Mencionaremos algunos episodios del texto que evidenciarán la participación directa del autor en los problemas que enfrentaban las feligresías y el clero eclesiástico por aquel entonces, particularmente en Castilla. Un personaje arcipreste, condición jerárquica de bajo rango, desempeñaba muchas funciones en el ordenamiento eclesiástico.

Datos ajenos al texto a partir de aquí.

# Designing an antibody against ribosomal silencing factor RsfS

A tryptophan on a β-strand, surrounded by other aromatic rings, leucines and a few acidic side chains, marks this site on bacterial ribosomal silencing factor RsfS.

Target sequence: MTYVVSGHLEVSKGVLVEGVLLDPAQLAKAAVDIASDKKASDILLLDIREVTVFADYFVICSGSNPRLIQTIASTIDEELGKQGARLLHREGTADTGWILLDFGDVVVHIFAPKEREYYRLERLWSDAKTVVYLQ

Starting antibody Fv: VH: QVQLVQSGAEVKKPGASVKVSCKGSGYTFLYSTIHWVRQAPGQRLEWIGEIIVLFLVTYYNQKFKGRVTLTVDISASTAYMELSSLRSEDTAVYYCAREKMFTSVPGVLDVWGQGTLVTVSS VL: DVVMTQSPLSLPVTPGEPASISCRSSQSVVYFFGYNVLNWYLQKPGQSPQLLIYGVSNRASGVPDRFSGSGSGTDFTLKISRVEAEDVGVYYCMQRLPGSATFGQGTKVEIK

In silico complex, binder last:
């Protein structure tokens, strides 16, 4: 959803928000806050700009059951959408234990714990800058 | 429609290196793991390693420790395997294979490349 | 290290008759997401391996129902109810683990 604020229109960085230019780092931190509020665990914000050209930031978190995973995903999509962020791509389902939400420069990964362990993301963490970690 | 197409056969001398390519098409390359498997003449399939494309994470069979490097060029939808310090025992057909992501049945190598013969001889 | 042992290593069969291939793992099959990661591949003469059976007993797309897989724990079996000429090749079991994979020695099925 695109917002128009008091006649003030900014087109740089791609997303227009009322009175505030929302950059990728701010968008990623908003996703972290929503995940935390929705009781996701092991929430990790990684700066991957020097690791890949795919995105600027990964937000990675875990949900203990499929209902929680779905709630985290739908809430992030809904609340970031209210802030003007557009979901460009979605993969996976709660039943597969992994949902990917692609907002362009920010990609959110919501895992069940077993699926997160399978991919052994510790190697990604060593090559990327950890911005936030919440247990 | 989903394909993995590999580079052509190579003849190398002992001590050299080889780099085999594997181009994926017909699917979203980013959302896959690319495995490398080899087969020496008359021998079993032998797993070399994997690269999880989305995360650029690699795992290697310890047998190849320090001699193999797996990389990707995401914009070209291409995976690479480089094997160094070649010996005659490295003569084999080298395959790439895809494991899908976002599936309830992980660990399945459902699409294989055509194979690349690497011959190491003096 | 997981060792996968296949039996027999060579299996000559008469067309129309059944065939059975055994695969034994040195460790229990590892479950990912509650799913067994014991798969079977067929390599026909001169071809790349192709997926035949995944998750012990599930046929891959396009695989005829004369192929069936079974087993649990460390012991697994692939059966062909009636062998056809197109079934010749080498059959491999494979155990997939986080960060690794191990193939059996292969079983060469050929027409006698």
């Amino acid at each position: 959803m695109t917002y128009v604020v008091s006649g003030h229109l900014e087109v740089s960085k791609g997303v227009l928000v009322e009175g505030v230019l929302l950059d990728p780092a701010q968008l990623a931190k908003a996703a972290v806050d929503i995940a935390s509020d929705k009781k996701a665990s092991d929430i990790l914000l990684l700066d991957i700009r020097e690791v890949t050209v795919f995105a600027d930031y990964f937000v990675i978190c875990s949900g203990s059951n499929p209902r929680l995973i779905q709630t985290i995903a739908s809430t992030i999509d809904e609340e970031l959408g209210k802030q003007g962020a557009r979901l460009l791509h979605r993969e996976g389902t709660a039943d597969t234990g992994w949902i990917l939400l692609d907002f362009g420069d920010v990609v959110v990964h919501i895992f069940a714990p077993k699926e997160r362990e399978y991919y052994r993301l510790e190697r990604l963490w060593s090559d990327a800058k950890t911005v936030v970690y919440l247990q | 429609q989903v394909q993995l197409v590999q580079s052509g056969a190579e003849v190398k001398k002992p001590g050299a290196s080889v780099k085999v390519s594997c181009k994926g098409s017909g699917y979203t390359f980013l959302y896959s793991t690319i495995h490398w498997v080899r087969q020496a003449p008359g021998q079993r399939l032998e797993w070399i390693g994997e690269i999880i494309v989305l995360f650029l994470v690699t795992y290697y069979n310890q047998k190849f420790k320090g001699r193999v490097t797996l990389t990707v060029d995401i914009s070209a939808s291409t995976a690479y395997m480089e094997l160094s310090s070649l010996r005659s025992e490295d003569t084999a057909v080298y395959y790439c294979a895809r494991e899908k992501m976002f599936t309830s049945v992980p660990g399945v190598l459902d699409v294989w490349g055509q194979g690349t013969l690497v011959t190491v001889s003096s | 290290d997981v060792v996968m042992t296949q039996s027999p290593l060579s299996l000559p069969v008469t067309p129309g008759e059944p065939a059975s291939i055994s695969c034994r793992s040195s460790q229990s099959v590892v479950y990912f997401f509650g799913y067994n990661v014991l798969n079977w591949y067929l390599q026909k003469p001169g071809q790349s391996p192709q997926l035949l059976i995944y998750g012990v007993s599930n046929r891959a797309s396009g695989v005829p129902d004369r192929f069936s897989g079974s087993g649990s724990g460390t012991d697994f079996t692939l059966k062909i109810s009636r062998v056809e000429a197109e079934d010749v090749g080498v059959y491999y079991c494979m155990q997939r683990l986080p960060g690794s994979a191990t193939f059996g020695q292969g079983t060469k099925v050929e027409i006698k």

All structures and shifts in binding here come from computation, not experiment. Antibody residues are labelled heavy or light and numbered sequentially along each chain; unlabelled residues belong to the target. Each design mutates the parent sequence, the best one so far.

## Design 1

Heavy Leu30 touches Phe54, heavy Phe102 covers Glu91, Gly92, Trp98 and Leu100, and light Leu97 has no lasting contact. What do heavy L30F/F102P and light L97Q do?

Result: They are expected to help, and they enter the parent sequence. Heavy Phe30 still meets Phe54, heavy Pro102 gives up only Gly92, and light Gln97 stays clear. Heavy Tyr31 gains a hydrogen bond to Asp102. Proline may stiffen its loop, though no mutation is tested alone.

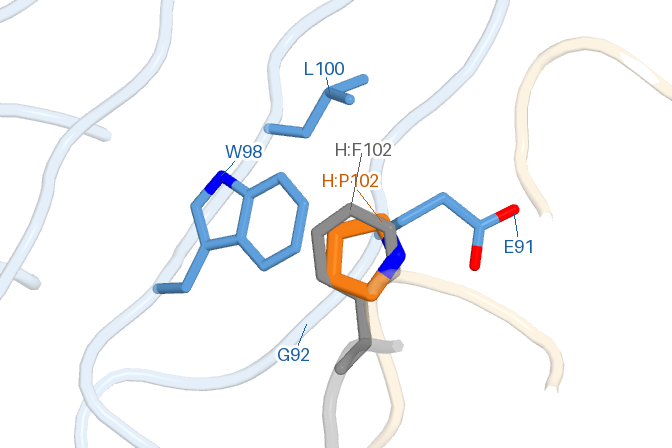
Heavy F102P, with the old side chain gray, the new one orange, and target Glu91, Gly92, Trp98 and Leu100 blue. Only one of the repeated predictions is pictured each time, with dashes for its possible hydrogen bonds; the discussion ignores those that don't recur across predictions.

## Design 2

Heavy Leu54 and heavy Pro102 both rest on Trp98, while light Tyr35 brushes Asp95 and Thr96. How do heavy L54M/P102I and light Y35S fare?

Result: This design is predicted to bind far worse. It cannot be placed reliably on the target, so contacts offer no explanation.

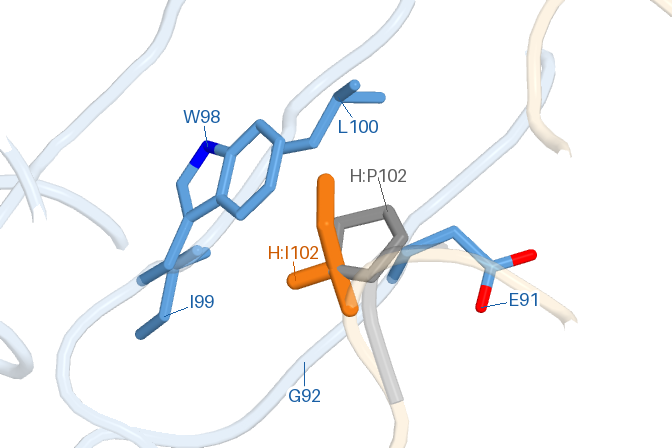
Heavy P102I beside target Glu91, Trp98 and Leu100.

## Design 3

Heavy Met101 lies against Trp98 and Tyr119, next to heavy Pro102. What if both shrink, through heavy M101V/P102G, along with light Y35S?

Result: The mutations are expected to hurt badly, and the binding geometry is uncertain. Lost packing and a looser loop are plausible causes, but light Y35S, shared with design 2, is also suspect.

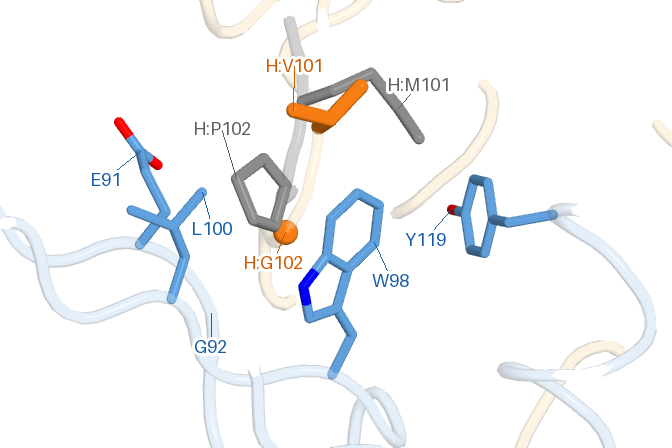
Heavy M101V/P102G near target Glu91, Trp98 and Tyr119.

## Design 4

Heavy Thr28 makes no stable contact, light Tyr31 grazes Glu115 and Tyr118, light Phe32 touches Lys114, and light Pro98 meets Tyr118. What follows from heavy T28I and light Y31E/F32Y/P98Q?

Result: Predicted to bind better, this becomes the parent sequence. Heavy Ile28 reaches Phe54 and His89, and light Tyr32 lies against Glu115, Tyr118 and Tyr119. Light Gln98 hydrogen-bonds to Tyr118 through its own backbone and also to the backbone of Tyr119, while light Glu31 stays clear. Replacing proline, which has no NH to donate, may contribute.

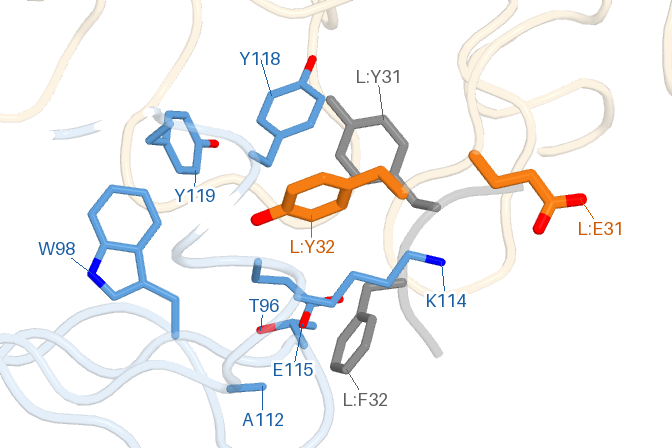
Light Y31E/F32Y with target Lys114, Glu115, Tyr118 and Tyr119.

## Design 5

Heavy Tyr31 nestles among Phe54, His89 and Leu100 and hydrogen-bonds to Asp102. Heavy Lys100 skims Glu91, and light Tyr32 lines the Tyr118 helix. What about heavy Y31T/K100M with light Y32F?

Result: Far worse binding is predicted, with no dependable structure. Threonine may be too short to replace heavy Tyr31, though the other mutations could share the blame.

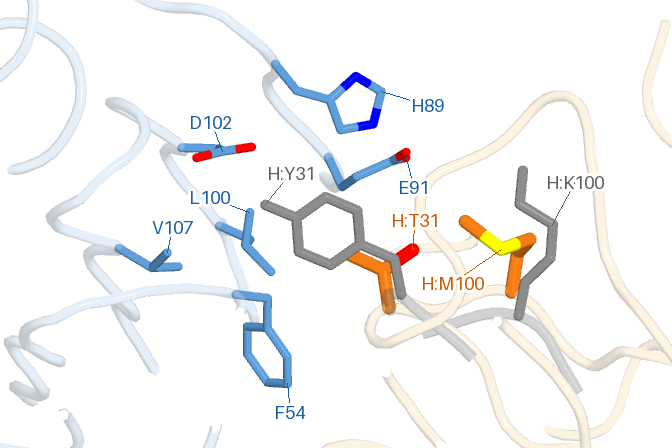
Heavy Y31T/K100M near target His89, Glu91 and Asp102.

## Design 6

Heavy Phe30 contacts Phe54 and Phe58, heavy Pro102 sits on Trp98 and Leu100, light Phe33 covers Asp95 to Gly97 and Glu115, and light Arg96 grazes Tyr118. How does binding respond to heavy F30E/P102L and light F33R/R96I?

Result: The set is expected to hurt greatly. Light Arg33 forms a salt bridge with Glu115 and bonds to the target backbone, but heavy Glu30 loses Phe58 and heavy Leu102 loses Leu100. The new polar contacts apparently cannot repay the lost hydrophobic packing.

EL HORIZONTE HISTÓRICO DEL LIBRO DE BUEN AMOR
La obra, en algunos de sus episodios, fue también el intento de un intelectual poeta por rescatar del naufragio las instituciones eclesiásticas de la época. En este propósito fue único en la literatura medieval castellana. Se trató de una ambición amplia en el material poético que deliberadamente escribió con tal finalidad. Su producción literaria no implica que fuera el último en tratar de reconciliar, adecuadamente, autoridad e individualismo; libertad de escoger (libre albedrío) y predestinación; y superioridad del Papa sobre los concilios. Estos temas, que a menudo resultan ingenuos e insuficientes para una discusión aguerrida, no lo eran así en aquel siglo. Las polémicas condujeron a hechos de sangre y posteriormente a graves colisiones. Tampoco podemos pensar que fueron solo las polémicas religiosas las que dieron pie a tales desafueros.

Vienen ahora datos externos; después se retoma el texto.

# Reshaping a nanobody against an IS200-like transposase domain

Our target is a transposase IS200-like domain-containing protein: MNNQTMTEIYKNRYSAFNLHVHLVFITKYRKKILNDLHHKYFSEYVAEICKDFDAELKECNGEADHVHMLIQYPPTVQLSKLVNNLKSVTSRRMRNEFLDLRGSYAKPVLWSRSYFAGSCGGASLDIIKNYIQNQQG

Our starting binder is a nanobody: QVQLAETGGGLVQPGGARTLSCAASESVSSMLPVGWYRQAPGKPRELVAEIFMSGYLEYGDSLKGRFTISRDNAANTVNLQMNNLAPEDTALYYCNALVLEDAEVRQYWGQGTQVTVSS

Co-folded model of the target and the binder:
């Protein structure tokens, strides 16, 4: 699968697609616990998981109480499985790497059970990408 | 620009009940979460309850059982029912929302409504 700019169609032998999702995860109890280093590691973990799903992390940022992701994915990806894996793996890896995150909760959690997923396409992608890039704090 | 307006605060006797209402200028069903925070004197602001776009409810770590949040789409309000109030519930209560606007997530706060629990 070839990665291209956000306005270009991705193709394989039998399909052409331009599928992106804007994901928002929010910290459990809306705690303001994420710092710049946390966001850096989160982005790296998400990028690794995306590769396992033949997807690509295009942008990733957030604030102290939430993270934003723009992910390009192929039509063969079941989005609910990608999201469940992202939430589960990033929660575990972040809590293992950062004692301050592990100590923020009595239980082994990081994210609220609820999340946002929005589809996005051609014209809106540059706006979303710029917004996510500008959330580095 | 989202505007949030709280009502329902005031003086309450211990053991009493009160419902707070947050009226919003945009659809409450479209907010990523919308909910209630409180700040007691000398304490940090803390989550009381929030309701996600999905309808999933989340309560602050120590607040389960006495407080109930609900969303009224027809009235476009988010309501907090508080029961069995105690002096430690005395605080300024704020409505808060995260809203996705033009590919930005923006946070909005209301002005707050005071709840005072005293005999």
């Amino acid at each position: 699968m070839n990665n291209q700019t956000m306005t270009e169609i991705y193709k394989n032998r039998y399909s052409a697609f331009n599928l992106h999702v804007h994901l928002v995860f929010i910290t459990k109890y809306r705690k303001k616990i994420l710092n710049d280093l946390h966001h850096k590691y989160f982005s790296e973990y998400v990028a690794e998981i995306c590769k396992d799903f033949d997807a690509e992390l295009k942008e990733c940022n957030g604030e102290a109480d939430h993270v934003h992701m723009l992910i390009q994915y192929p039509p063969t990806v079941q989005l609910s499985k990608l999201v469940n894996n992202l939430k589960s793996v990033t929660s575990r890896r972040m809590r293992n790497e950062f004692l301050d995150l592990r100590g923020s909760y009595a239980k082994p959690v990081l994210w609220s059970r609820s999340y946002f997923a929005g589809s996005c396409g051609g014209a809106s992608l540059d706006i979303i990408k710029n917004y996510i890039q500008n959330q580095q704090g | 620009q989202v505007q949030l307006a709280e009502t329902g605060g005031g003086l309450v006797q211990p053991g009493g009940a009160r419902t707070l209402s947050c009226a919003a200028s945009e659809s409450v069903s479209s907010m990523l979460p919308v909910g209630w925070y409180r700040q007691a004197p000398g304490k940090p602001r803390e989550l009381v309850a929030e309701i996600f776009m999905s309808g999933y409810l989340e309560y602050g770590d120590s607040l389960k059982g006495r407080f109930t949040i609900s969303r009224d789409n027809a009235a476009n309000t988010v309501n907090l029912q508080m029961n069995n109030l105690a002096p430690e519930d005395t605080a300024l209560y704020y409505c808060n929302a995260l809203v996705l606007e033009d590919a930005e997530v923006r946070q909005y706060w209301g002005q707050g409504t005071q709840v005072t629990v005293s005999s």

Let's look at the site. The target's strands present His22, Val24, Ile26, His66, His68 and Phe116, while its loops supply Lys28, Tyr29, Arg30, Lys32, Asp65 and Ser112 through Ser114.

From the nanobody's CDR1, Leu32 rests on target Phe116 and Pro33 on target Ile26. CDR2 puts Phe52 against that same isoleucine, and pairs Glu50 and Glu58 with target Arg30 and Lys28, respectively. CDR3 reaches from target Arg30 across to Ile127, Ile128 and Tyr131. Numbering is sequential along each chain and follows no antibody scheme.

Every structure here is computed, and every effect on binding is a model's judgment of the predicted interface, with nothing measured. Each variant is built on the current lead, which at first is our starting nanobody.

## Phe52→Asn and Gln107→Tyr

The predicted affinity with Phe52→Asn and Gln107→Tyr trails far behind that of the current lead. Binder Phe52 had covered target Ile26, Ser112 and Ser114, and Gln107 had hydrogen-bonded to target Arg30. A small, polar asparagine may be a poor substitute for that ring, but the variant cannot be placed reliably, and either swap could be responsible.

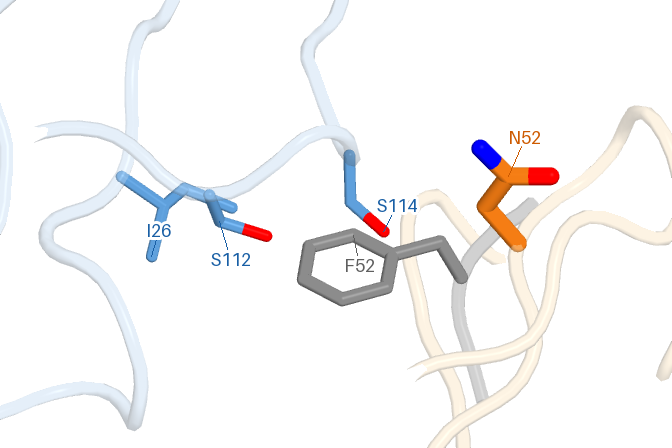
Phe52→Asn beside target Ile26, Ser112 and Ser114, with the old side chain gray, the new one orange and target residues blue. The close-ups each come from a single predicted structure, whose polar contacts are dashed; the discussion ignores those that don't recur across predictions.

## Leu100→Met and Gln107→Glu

En Castilla, particularmente en Toledo, (la diócesis más grande y rica de Europa a comienzos del XIV) se vivía también una confrontación incesante entre los bandos de nobles que con sus caballeros armados se alineaban por parroquias para ejercer hegemonía municipal; unos en nombre del rey, otros en el del Papa en Aviñón.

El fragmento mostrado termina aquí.